Pintu lift baru saja terbuka. Aku melangkah penuh percaya diri melewati sekretarisku, si sexy Emma yang sedang beradu mulut dengan perempuan berambut pendek dan berwarna cokelat. Aku perkirakan umurnya sekitar empat puluh tahun.
“Good morning, Pak,” sapa Emma padaku, badannya setengah membungkuk seolah memberikan penghormatan untuk si tampan yang akan lewat di depannya. Oh, Girl, betapa indahnya duniaku sekarang sejak ayah mengizinkanku menguasai perusahaan miliknya.
Aku, Drew Layn. Anak laki-laki satu-satunya, kesayangan Ibu dan ayahku yang akan menjadi pewaris perusahan The Layn. Gedung pencakar langit yang punya 28 lantai. Si cerewet, maksudku, Kakakku Alexa, dia tidak berhak mengambil alih perusahaan milik Ayah karena dia sudah menikah dengan lelaki kaya. Dia hanya akan mendapatkan harta jika seandainya kedua orang tuaku tiada. Tapi aku tidak akan berharap hal itu, karena kami keluarga kaya raya yang bahagia.
“Good Morning, Emma.” Aku membalas sapaan Emma dengan ramah seperti biasa. Tak akan aku lewatkan untuk tidak menatapnya setiap pagi.
“Jadi kau orangnya ….” Perempuan berambut pendek yang tadinya sedang beradu mulut dengan Emma, kini menyerangku dan menghadangku untuk memasuki ruangan. Perempuan gila itu merogoh tasnya dan mengambil cutter yang lalu dia sodorkan padaku.
“Aku akan membunuhmu kalau kau tidak mau bertanggung jawab.”
Aku mundur selangkah. Dia sudah gila. Apa yang dia bilang dengan kata ‘bertanggung jawab’? Maksudnya aku harus bertanggung jawab kepada siapa? Setelah aku ingat-ingat, aku tidak pernah mengencani wanita tua sepertinya. Dia jelas bukan tipeku garis keras.
“Maaf, Bu ….”
“Kau sebut aku apa?” Dia semakin menyodorkan cutter di hadapanku. “Memangnya aku Ibumu! Kalaupun aku jadi Ibu, aku tidak sudi punya anak sepertimu! Kau adalah pria yang tak bertanggung jawab. Adikku, Kareen, sekarang sedang sekarat di rumah. Dia tidak mau makan, bahkan minum. Dia terus mengurung dirinya di kamar. Siapa yang akan bertanggung jawab terhadap kehamilannya?” Perempuan itu berbicara tanpa rem, dan terus menudingku.

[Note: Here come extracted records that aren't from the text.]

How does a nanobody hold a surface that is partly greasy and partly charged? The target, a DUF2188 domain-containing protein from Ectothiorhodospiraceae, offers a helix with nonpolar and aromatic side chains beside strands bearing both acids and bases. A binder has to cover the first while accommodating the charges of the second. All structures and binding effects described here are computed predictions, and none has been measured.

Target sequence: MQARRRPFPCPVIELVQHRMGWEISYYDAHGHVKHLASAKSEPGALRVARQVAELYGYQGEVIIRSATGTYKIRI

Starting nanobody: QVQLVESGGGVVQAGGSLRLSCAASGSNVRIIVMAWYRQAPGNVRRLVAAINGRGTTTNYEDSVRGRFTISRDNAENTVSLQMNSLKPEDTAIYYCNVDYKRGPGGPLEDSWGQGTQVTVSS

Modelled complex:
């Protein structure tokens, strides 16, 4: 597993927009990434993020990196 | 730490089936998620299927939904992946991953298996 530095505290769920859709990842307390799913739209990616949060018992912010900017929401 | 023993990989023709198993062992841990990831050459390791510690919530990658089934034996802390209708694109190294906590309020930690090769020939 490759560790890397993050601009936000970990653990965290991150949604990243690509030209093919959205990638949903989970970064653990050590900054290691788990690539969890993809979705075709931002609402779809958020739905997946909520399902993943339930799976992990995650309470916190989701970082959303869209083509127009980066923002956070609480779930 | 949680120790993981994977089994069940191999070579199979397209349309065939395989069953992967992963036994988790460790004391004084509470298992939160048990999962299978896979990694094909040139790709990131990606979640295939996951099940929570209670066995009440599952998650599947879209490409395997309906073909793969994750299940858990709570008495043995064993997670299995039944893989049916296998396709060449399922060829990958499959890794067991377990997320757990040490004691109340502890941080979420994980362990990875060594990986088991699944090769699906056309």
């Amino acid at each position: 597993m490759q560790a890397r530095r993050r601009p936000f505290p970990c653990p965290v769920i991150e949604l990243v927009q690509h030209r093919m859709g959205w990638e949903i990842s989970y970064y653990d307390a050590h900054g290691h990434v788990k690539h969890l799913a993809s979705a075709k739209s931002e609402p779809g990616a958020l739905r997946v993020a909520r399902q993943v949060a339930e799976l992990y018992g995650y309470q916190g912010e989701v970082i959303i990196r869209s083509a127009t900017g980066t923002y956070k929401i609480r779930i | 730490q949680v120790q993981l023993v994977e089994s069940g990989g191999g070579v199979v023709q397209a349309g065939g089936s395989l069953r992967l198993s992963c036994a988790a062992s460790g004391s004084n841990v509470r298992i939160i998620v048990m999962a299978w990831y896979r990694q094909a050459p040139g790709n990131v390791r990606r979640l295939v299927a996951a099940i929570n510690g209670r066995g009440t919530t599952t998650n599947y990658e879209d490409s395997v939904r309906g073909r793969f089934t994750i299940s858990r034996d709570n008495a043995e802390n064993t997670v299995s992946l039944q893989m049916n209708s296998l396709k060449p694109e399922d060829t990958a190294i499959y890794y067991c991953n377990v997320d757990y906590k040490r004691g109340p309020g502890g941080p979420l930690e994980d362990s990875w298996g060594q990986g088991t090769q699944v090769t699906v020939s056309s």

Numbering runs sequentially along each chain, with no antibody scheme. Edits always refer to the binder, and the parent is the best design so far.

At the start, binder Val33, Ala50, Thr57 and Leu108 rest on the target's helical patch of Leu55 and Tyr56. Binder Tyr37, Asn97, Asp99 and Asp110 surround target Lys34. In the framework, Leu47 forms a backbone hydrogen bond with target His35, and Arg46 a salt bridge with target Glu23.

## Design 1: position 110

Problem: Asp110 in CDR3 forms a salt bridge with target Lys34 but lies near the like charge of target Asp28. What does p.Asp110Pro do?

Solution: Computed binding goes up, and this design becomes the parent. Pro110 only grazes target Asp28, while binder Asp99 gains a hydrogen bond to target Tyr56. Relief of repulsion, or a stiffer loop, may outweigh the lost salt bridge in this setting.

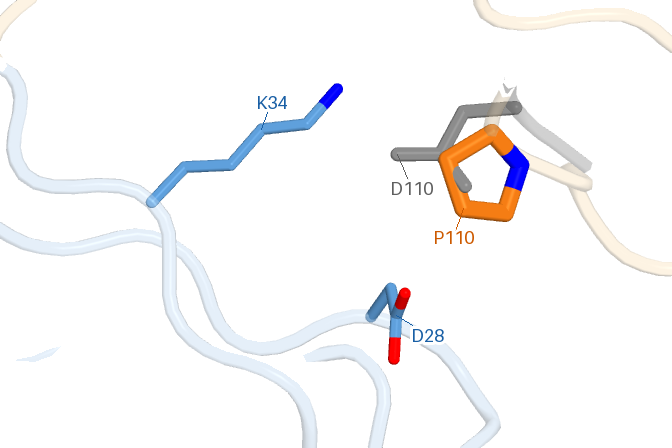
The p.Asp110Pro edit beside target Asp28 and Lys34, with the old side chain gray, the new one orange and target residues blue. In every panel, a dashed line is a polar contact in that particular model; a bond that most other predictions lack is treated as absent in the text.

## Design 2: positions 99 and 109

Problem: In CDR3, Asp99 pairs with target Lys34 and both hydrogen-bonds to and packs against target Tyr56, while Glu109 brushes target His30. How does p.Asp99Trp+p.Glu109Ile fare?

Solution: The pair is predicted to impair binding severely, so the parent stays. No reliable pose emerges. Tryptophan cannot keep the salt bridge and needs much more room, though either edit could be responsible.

Aku mencoba untuk mengingat-ingat kembali, apakah aku punya perempuan yang aku kencani bernama Kareen? Ah, mendengar namanya saja sudah kampungan. Sudah pasti orangnya juga bukan tipeku. Bahkan aku lupa siapa saja nama wanita yang sudah aku kencani. Selain itu, aku selalu menggunakan pengaman.
“Emmaa.” Aku memberikan Emma kode keras untuk segera menghubungi security atau memanggil ambulan untuk membawa perempuan ini ke rumah sakit jiwa. Emma segera mengerti maksudku, dan menghubungi security. Itu baru wanitaku.

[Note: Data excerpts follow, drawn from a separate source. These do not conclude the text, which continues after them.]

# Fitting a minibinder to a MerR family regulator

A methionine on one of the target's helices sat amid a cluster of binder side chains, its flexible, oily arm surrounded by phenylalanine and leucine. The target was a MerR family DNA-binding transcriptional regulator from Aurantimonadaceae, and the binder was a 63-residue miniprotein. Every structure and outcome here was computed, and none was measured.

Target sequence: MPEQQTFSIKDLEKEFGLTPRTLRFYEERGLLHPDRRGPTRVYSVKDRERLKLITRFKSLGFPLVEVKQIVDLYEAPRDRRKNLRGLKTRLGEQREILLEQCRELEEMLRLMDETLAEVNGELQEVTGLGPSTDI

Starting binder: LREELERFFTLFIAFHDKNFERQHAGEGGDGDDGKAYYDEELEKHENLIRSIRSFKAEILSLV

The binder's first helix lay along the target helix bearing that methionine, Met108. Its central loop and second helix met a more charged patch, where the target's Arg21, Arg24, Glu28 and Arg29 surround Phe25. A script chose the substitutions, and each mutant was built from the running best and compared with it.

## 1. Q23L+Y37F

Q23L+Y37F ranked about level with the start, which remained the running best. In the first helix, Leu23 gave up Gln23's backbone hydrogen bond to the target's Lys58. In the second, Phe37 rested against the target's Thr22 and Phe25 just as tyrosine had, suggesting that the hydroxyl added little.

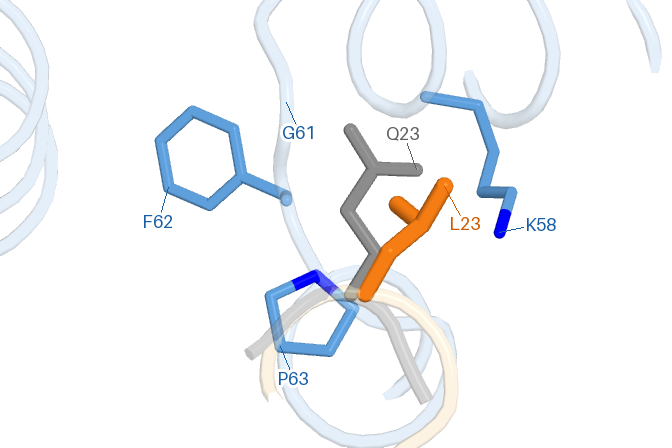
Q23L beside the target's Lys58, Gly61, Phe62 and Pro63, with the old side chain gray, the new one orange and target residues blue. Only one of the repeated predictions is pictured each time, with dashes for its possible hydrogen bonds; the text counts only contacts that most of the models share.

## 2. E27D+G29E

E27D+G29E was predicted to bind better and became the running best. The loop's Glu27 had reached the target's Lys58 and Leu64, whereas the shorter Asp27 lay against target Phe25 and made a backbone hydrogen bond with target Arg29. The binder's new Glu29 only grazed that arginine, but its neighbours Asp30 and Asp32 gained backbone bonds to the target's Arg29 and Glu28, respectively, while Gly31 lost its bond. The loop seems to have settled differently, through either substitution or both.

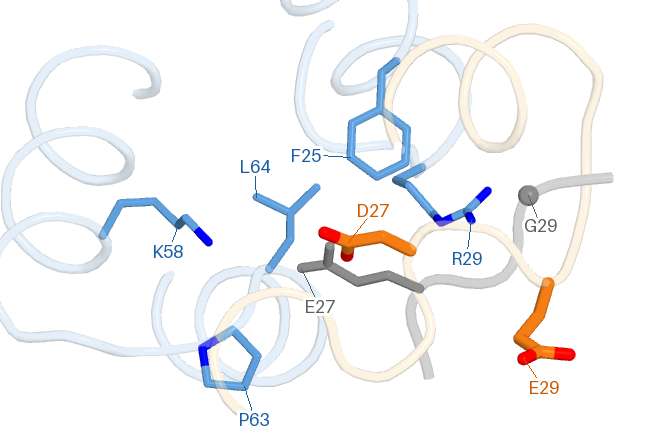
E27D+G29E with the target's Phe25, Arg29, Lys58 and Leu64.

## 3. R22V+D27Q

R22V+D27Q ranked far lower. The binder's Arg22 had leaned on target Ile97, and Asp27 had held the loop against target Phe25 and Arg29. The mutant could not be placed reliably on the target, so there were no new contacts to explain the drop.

Tak lama kemudian tiga orang security datang dan membawa paksa perempuan tersebut. Perempuan itu tak berhenti mengeluarkan segala caci makinya di hadapanku dan berteriak, “Aku bersumpah, kau akan merasakan sakit hati seperti yang dirasakan oleh Kareen.”
“Heh? Apa katanya? Sakit hati?” Aku menoleh ke arahEmma. Ada-ada saja, bahkan sekelas Emma tidak mungkin menolak pria tampan sepertiku. Bagaimana bisa aku merasakan yang namanya sakit hati? Ngomong-nomong, apa itu sakit hati?
Emma terkekeh geli. Dan itu terlihat sangat manis.
“Siapa yang dia cari?” tanyaku lagi pada Emma.
“Evans, Pak.”
Dan mendengar nama Evans, adik sepupuku yang tidak tahu diri itu membuatku ingin segera membunuhnya. Karena untuk kesekian kalinya, dia membuat kekacauan di perusahaanku. Dia menggunakan namaku, nama perusahanku, bahkan alamatku. hanya untuk membuatnya terlihat sempurna di depan para wanita yang akan dia kencani.
Evaans! Awas kau!
***
Sore ini rumahku terlihat lebih ramai dari biasanya. Si cerewet Alexa dan suaminya datang sambil membawa kue tart. Anak perempuannya yang masih berusia empat tahun, Carie, membawa kado dan diberikan kepadaku.
“Selamat ulang tahun, Paman Drew!” ucapnya tulus dengan mata berbinar.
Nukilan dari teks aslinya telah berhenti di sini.